Look for the line containing "Solution: No, it is" and the line containing "Problem: What is L29I/K52R" in the entries below. Copy those two and all lines between them exactly, leaving out pictures.

Data extracted from a collection:
<<<<

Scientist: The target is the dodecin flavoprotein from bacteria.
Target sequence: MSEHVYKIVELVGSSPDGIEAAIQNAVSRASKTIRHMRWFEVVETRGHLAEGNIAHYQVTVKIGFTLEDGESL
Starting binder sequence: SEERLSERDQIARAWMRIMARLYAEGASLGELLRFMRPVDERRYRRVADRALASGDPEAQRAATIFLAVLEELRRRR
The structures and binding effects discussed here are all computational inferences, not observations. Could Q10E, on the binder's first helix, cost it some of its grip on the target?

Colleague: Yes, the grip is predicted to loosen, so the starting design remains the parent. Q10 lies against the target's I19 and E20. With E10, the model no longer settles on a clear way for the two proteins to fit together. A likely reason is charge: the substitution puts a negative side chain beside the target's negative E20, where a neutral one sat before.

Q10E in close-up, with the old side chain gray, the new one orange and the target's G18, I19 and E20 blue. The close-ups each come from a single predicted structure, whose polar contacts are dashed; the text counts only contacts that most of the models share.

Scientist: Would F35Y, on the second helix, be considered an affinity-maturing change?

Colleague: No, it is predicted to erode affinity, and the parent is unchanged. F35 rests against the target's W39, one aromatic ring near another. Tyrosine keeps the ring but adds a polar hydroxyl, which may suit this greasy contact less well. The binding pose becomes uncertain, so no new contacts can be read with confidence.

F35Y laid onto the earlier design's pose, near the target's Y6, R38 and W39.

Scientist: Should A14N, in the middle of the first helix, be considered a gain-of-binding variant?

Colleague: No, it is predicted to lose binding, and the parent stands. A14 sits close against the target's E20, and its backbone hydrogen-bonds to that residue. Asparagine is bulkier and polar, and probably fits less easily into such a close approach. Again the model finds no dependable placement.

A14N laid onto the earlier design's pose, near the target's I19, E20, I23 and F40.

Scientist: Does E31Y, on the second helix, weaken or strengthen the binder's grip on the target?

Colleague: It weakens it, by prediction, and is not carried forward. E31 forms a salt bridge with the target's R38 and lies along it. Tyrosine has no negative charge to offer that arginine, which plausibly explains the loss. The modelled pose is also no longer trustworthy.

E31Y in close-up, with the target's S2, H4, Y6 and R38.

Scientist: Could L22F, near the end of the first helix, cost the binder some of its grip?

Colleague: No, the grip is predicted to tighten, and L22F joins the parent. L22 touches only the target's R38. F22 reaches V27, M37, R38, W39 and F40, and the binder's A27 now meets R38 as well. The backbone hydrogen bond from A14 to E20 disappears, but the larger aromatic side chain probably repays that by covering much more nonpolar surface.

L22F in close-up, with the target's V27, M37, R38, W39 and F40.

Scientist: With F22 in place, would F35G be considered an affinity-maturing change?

>>>>
<<<<

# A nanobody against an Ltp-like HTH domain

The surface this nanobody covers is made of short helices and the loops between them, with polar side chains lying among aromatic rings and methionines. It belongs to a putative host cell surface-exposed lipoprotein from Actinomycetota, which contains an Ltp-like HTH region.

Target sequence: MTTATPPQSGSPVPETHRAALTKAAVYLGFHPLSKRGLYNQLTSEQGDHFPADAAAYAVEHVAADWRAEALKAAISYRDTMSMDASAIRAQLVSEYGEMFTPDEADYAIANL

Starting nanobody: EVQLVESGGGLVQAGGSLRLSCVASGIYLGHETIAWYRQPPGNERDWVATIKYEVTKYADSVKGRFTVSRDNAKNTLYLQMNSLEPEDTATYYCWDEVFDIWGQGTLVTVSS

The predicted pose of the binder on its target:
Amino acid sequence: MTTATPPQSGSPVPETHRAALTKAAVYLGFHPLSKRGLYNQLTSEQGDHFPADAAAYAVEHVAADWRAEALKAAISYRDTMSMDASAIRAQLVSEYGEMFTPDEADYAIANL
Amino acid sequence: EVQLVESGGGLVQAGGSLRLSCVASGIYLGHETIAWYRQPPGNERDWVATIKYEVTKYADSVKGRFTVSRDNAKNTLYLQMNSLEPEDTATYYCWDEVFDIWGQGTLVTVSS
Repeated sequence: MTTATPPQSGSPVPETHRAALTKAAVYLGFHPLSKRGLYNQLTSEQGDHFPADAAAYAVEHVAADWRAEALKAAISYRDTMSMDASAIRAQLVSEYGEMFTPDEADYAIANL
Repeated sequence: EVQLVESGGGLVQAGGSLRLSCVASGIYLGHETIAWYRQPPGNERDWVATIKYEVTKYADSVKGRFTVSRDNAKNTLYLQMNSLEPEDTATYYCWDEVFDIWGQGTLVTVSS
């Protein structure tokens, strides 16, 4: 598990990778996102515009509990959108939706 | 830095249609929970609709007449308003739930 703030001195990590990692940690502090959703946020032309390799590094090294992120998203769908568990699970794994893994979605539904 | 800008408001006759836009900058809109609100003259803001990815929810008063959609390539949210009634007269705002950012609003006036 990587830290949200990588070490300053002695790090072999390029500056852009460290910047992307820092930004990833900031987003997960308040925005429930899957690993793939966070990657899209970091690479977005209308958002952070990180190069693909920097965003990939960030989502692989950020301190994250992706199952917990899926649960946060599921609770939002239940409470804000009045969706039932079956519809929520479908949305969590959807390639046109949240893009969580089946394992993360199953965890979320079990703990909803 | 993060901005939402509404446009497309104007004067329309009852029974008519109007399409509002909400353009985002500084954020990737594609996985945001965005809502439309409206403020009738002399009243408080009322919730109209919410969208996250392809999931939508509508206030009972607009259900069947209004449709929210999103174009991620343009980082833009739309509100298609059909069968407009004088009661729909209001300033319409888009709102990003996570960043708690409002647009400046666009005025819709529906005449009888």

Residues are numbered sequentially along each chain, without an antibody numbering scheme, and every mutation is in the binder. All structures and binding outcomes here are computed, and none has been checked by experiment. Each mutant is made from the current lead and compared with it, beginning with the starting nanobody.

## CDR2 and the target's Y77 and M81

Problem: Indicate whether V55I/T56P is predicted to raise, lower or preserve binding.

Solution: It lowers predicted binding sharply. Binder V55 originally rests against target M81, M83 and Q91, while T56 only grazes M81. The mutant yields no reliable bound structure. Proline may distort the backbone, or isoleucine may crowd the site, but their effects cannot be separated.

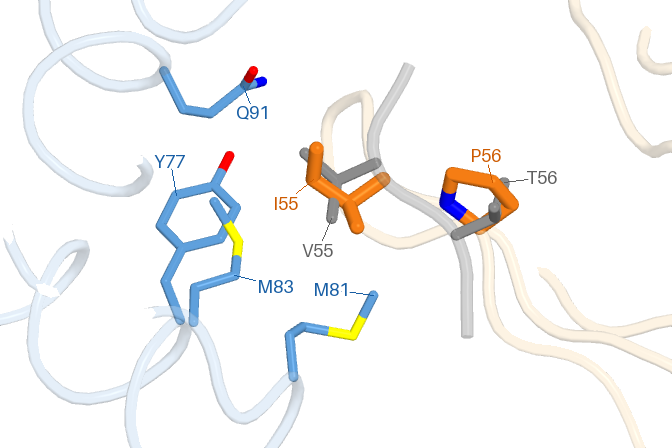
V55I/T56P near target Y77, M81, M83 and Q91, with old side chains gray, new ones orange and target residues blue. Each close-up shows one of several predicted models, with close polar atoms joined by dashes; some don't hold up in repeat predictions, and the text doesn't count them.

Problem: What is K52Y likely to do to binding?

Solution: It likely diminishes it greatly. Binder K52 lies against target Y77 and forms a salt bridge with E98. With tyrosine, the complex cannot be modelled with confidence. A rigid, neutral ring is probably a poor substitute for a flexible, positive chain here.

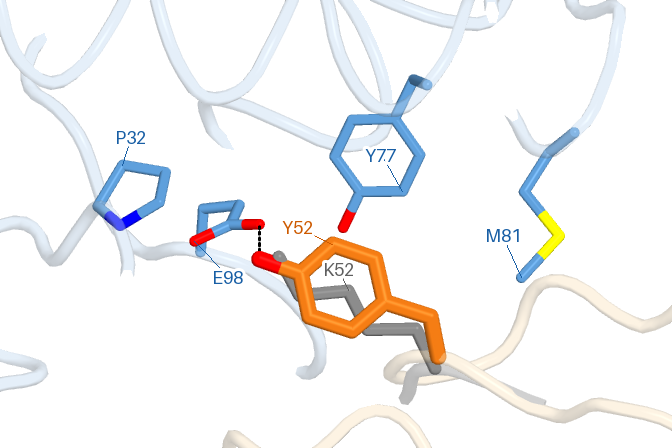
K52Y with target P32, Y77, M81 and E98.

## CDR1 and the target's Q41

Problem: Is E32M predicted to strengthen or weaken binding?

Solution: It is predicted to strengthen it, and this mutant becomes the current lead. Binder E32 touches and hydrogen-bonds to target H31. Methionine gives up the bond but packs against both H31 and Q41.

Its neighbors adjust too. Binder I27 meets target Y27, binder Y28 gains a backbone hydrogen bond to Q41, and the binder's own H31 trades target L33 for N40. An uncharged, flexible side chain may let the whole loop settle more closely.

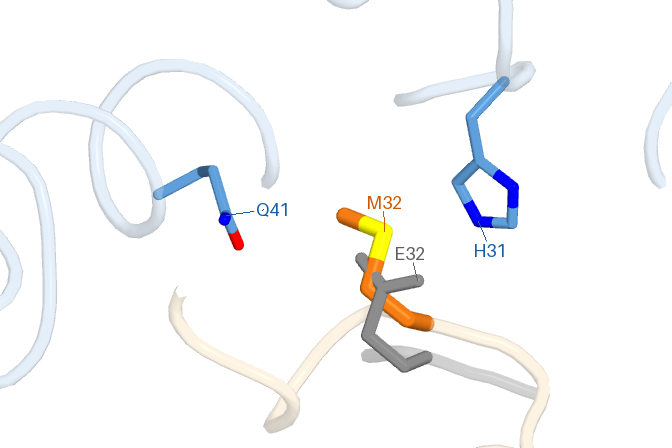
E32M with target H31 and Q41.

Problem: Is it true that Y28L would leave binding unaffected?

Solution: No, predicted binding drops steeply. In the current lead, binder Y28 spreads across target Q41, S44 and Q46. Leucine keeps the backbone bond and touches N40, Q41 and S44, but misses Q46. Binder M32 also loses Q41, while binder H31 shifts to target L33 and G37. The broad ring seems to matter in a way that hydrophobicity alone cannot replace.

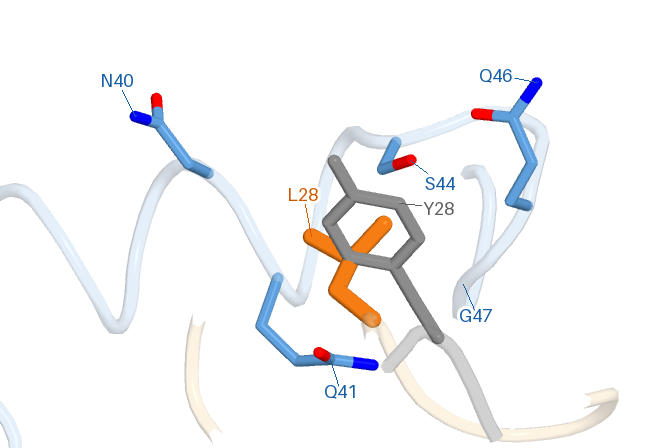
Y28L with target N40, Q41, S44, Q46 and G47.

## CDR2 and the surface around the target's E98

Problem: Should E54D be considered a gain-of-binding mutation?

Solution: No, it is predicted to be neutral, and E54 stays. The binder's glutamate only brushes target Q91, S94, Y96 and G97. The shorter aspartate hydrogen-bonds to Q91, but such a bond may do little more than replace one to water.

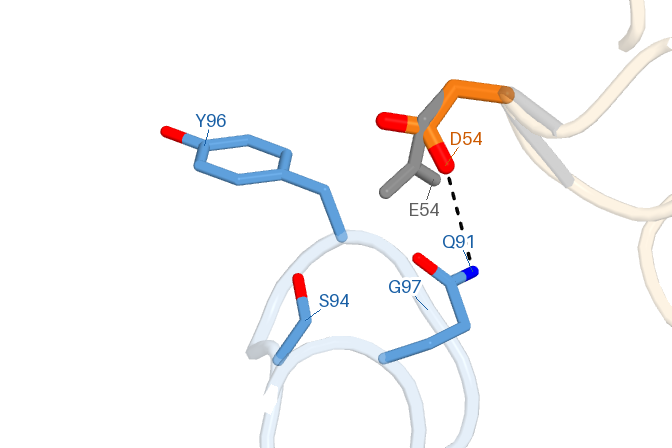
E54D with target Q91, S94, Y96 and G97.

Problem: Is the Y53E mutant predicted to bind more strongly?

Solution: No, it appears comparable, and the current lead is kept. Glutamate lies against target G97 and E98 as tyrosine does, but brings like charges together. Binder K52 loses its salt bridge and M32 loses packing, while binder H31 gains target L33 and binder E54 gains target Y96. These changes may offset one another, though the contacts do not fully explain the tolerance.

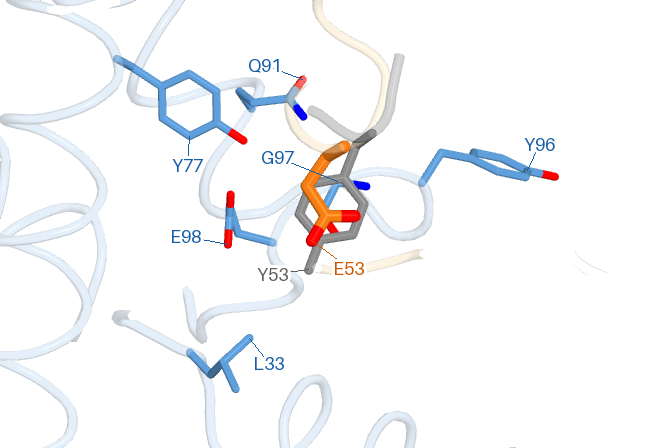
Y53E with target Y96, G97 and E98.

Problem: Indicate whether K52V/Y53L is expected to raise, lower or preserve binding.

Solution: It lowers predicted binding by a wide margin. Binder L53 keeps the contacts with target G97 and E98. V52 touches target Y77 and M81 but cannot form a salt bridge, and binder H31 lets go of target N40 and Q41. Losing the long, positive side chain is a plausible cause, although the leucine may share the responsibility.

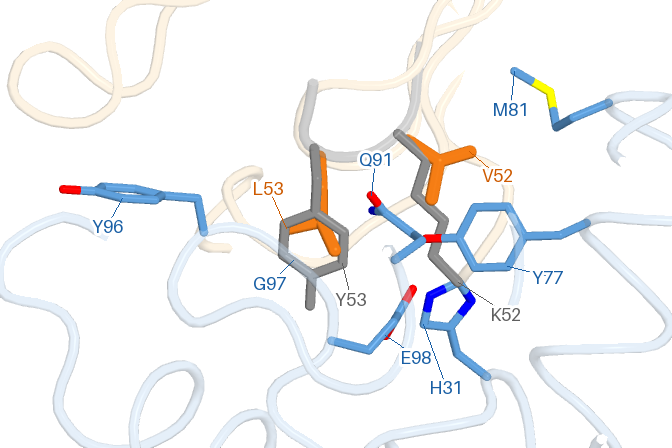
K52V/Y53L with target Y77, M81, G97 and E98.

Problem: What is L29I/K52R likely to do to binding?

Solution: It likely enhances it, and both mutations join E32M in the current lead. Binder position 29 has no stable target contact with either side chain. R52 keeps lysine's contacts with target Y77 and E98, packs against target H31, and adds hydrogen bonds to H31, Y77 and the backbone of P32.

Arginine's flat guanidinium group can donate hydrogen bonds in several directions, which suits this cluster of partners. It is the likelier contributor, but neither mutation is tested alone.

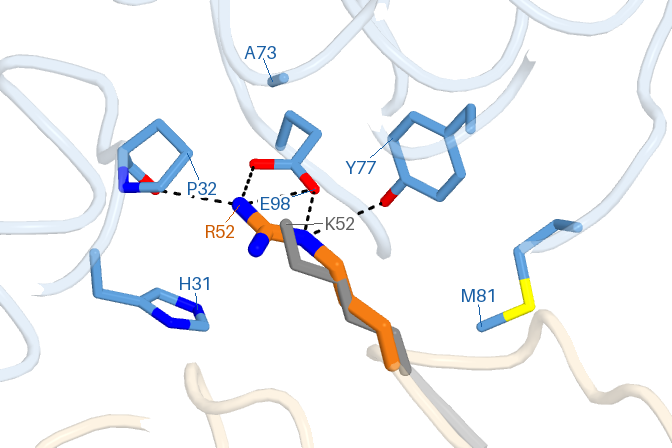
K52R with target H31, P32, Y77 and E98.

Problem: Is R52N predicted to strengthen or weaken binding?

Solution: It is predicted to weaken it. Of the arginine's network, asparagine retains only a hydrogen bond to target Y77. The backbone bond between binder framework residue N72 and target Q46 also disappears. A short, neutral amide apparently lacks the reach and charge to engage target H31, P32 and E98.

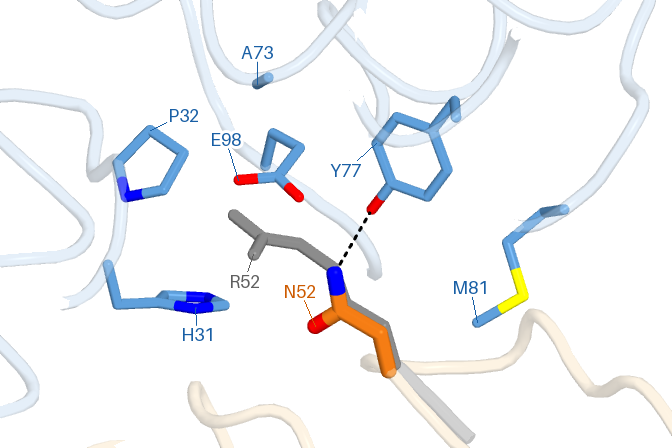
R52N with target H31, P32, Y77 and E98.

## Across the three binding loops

>>>>

*WRITTEN ANSWER:*
Solution: No, it is predicted to be neutral, and E54 stays. The binder's glutamate only brushes target Q91, S94, Y96 and G97. The shorter aspartate hydrogen-bonds to Q91, but such a bond may do little more than replace one to water.

E54D with target Q91, S94, Y96 and G97.

Problem: Is the Y53E mutant predicted to bind more strongly?

Solution: No, it appears comparable, and the current lead is kept. Glutamate lies against target G97 and E98 as tyrosine does, but brings like charges together. Binder K52 loses its salt bridge and M32 loses packing, while binder H31 gains target L33 and binder E54 gains target Y96. These changes may offset one another, though the contacts do not fully explain the tolerance.

Y53E with target Y96, G97 and E98.

Problem: Indicate whether K52V/Y53L is expected to raise, lower or preserve binding.

Solution: It lowers predicted binding by a wide margin. Binder L53 keeps the contacts with target G97 and E98. V52 touches target Y77 and M81 but cannot form a salt bridge, and binder H31 lets go of target N40 and Q41. Losing the long, positive side chain is a plausible cause, although the leucine may share the responsibility.

K52V/Y53L with target Y77, M81, G97 and E98.

Problem: What is L29I/K52R likely to do to binding?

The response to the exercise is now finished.